5 of the 24 have already been finished, though construction on the Zaha Hadid-designed aquatics centre has slipped by two months to June 2011 because of complications with its wave-shaped roof. Additionally, two of the 11 residential blocks in the athletes’ village have taken 15 weeks longer than planned.

Despite the construction progress being on track, the NAO continued to express concern about London 2012 finances with question marks still surround funding for some projects.

The overall cost to the public purse of security during the Games has increased well over US$1bn from $967.85m to $1.22bn. 

This is mainly because the Government has now agreed to provide $454.9m from the $15bn Public Sector Funding Package for work to secure the perimeter of the Olympic Park and venues during the Games, offset by expenditure on wider security and policing which is now forecast to be $201.6m less than it was in March 2007, the report said.

Amyas Morse, head of the NAO, stated: “Good progress is being made in the preparations for the 2012 London Games which will begin in 17 months.
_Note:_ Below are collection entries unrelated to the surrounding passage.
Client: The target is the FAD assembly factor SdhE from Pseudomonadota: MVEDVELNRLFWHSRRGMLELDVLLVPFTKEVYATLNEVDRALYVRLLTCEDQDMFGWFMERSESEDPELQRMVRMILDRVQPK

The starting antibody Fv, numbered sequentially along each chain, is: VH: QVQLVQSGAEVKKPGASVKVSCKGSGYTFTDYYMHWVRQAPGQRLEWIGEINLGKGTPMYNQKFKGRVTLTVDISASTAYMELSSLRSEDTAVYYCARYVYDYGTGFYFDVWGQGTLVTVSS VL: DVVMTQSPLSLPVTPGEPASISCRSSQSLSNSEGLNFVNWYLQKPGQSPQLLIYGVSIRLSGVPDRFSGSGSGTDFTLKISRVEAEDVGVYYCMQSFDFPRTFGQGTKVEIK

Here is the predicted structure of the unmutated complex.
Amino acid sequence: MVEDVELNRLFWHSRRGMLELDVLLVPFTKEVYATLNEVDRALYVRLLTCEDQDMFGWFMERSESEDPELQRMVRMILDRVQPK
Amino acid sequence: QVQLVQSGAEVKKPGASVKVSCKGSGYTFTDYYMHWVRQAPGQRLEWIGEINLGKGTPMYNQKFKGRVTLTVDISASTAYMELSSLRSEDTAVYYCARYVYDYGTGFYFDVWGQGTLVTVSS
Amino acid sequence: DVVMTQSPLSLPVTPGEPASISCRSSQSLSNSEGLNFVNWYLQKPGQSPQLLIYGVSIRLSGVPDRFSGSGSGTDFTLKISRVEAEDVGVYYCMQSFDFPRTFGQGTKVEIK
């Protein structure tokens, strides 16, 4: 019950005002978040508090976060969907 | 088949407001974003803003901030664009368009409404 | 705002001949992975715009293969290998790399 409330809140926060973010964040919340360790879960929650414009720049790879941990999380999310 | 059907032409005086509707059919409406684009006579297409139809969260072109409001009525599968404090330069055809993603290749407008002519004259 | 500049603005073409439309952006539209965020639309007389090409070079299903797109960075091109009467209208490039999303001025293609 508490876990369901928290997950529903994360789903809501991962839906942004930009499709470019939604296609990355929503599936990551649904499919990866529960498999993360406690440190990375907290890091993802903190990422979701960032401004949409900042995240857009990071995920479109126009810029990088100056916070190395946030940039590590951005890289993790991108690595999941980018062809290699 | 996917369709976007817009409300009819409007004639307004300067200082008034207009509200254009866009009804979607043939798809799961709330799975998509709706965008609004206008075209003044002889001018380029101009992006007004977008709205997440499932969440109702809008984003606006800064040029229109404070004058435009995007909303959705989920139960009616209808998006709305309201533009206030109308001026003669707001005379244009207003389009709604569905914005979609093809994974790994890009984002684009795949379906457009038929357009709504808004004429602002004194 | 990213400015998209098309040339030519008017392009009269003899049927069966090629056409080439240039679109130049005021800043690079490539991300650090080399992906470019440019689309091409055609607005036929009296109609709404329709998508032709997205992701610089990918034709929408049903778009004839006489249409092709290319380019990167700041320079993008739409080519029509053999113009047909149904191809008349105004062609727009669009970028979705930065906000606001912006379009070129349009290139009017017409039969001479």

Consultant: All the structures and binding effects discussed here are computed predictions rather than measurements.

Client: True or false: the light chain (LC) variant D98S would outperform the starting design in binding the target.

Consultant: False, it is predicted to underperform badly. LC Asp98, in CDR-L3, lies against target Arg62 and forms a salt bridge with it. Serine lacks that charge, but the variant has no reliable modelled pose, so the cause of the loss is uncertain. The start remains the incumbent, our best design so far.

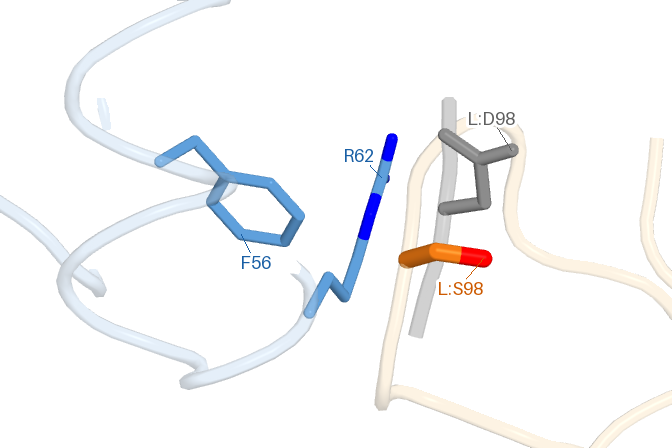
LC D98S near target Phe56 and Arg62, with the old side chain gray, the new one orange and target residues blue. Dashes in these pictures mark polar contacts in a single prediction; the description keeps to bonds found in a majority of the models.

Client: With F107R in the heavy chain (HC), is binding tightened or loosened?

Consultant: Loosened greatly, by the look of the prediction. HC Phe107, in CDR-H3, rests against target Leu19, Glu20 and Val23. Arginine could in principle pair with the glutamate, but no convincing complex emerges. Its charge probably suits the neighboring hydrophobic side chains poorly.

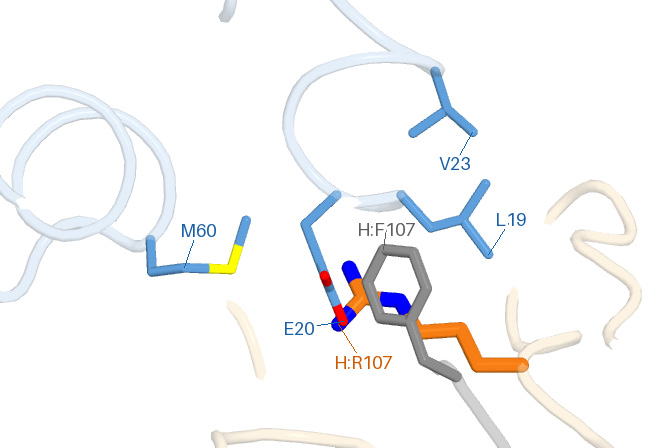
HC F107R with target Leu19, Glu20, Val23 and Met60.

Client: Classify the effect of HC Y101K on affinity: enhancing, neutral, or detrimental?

“All construction and infrastructure projects are forecast to be completed on time, albeit in two cases with little room to spare before the deadline for handover to LOCOG, the Games organiser, and operational planning has improved.

“However, the final cost of the Games to the taxpayer is inherently uncertain and as the Games near there will be less flexibility to make savings in response to any unforeseen financial pressures.”